(Source records)
┄┄┄┄┄┄┄┄┄┄

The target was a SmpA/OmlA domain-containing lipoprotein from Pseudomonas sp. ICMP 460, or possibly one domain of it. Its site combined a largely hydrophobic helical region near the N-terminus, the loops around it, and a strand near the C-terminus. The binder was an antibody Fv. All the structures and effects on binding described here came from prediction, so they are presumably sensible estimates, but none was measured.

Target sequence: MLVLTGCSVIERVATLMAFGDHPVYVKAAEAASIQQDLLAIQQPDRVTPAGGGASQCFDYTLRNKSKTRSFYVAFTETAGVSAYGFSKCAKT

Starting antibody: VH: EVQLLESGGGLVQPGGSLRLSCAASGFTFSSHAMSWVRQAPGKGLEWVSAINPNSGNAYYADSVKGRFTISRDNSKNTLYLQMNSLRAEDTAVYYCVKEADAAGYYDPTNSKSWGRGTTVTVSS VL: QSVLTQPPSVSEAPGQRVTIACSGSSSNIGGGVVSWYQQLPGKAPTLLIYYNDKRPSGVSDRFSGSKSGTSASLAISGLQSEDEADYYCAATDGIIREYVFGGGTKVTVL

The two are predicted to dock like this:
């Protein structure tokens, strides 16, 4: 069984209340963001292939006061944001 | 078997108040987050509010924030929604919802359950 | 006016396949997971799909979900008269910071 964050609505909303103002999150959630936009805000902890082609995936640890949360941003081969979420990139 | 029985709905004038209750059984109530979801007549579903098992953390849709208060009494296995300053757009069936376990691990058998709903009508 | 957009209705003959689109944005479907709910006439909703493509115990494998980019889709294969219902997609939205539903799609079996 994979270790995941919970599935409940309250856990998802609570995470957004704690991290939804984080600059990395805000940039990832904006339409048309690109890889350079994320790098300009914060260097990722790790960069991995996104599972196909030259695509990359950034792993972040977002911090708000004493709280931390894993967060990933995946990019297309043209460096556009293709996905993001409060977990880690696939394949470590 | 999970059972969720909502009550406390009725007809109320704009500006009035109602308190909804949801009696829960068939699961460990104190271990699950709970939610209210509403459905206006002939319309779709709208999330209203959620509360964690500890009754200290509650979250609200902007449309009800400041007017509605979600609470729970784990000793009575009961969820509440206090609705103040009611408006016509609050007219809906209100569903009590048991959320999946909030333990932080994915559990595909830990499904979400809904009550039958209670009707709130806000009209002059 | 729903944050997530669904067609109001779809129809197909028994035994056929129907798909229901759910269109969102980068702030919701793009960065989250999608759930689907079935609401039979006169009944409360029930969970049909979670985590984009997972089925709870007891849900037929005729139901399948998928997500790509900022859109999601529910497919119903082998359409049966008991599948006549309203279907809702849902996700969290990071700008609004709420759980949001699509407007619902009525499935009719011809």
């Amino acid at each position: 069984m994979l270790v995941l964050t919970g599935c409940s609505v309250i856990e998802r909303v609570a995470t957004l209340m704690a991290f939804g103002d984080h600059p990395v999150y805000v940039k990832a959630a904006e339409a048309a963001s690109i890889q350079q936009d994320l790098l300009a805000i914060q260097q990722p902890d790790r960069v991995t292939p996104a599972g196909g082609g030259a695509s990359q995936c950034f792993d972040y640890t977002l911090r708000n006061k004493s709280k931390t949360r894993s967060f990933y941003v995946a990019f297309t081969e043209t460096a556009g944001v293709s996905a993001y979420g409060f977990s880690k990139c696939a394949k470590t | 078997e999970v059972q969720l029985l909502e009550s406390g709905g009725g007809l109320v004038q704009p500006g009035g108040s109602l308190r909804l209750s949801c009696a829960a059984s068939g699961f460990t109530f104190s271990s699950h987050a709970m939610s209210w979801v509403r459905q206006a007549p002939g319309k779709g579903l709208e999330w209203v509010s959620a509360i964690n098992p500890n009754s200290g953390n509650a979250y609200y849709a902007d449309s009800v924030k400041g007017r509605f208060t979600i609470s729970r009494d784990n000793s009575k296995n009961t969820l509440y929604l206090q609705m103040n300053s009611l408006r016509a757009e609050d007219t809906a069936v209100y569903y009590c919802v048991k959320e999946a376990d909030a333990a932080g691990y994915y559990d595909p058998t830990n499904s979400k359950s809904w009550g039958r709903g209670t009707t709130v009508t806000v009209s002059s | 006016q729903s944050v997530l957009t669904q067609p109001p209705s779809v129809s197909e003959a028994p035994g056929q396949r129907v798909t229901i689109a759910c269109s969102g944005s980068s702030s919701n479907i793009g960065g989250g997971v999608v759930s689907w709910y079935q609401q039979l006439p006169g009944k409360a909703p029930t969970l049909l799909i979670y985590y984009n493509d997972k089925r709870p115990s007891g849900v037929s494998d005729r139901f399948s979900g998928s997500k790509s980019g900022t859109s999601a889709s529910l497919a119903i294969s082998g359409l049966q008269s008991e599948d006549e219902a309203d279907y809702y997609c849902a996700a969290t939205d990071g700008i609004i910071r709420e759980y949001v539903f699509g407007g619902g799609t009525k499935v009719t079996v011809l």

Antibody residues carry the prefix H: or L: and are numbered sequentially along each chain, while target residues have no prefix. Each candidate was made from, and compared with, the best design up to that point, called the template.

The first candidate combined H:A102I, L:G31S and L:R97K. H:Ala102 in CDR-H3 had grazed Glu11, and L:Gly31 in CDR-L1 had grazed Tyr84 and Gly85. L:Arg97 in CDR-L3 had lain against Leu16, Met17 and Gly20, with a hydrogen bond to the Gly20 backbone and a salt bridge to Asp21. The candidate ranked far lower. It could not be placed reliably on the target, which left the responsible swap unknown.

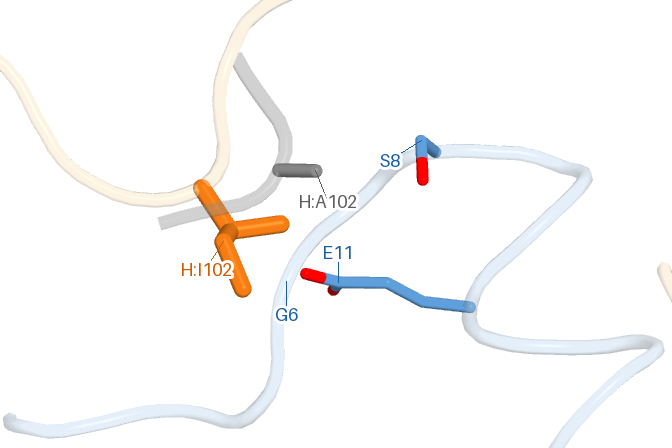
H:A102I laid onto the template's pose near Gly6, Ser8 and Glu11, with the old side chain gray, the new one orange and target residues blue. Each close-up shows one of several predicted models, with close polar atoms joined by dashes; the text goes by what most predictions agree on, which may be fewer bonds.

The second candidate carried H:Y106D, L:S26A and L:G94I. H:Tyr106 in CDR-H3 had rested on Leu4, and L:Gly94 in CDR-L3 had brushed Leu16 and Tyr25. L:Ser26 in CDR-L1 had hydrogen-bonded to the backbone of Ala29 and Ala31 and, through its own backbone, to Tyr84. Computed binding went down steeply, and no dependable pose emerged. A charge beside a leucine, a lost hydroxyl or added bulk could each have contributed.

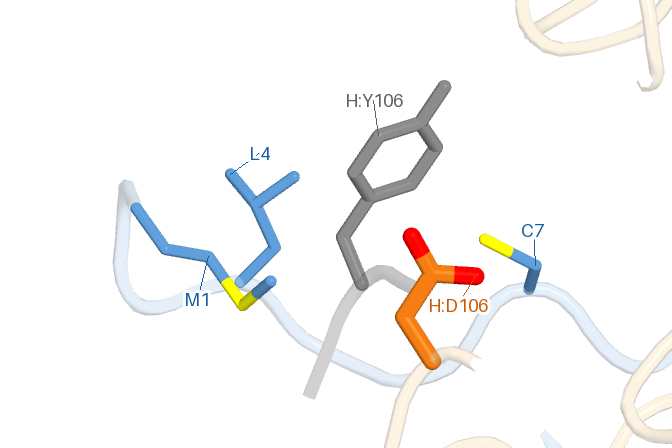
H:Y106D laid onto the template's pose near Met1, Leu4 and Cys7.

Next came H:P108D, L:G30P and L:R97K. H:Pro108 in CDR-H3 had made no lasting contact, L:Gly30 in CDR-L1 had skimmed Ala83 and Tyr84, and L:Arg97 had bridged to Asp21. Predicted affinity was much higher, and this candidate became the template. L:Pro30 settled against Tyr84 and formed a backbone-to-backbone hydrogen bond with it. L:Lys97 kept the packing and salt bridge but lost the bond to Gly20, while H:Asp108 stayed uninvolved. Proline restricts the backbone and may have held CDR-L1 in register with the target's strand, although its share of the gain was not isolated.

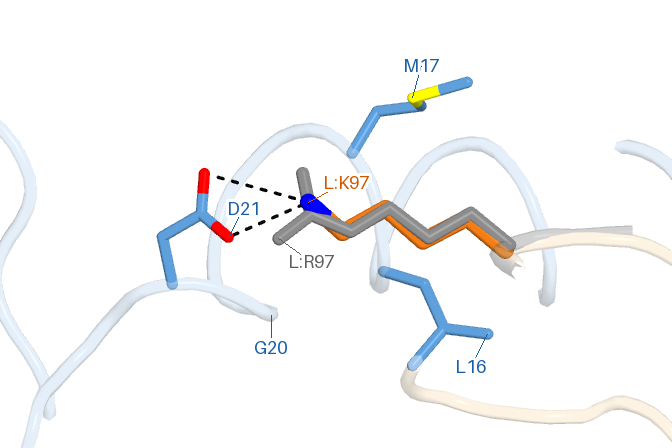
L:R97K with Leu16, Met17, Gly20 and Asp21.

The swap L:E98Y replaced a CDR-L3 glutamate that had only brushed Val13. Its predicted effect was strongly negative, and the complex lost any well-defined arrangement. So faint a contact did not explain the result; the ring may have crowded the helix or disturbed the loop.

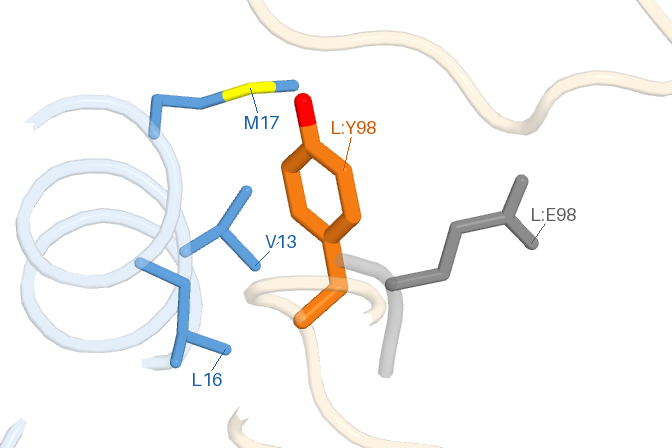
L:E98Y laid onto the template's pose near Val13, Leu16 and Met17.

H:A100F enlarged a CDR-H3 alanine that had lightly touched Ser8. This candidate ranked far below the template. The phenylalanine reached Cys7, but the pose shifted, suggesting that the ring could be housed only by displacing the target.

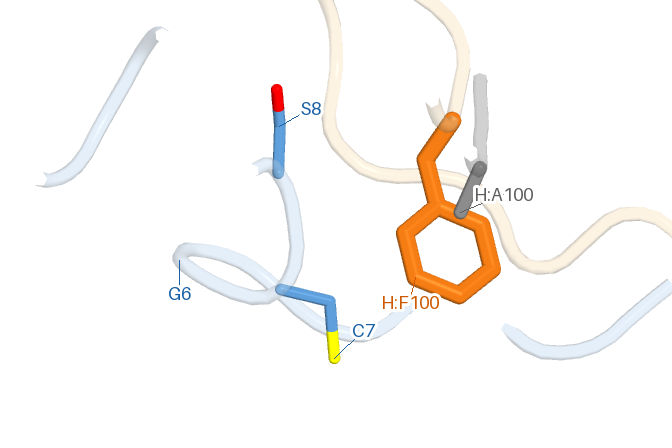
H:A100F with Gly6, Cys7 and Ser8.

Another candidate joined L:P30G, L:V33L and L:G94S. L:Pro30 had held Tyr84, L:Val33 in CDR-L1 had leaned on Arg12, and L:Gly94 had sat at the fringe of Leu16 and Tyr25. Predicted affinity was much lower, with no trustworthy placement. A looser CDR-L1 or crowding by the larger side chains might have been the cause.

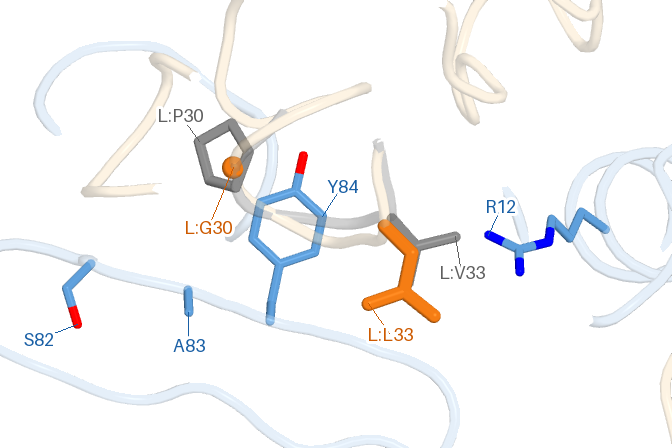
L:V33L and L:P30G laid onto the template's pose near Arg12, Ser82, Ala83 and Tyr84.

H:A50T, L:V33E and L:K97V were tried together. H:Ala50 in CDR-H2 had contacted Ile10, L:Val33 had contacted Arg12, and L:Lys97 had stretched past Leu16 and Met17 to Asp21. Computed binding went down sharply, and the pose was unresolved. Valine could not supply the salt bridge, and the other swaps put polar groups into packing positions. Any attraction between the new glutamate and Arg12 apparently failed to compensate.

┄┄┄┄┄┄┄┄┄┄

Description of the task: Output each line of the records above exactly, beginning at the first, and stop once the line containing "The two are" has been output.

Solution to this exercise:
The target was a SmpA/OmlA domain-containing lipoprotein from Pseudomonas sp. ICMP 460, or possibly one domain of it. Its site combined a largely hydrophobic helical region near the N-terminus, the loops around it, and a strand near the C-terminus. The binder was an antibody Fv. All the structures and effects on binding described here came from prediction, so they are presumably sensible estimates, but none was measured.

Target sequence: MLVLTGCSVIERVATLMAFGDHPVYVKAAEAASIQQDLLAIQQPDRVTPAGGGASQCFDYTLRNKSKTRSFYVAFTETAGVSAYGFSKCAKT

Starting antibody: VH: EVQLLESGGGLVQPGGSLRLSCAASGFTFSSHAMSWVRQAPGKGLEWVSAINPNSGNAYYADSVKGRFTISRDNSKNTLYLQMNSLRAEDTAVYYCVKEADAAGYYDPTNSKSWGRGTTVTVSS VL: QSVLTQPPSVSEAPGQRVTIACSGSSSNIGGGVVSWYQQLPGKAPTLLIYYNDKRPSGVSDRFSGSKSGTSASLAISGLQSEDEADYYCAATDGIIREYVFGGGTKVTVL

The two are predicted to dock like this:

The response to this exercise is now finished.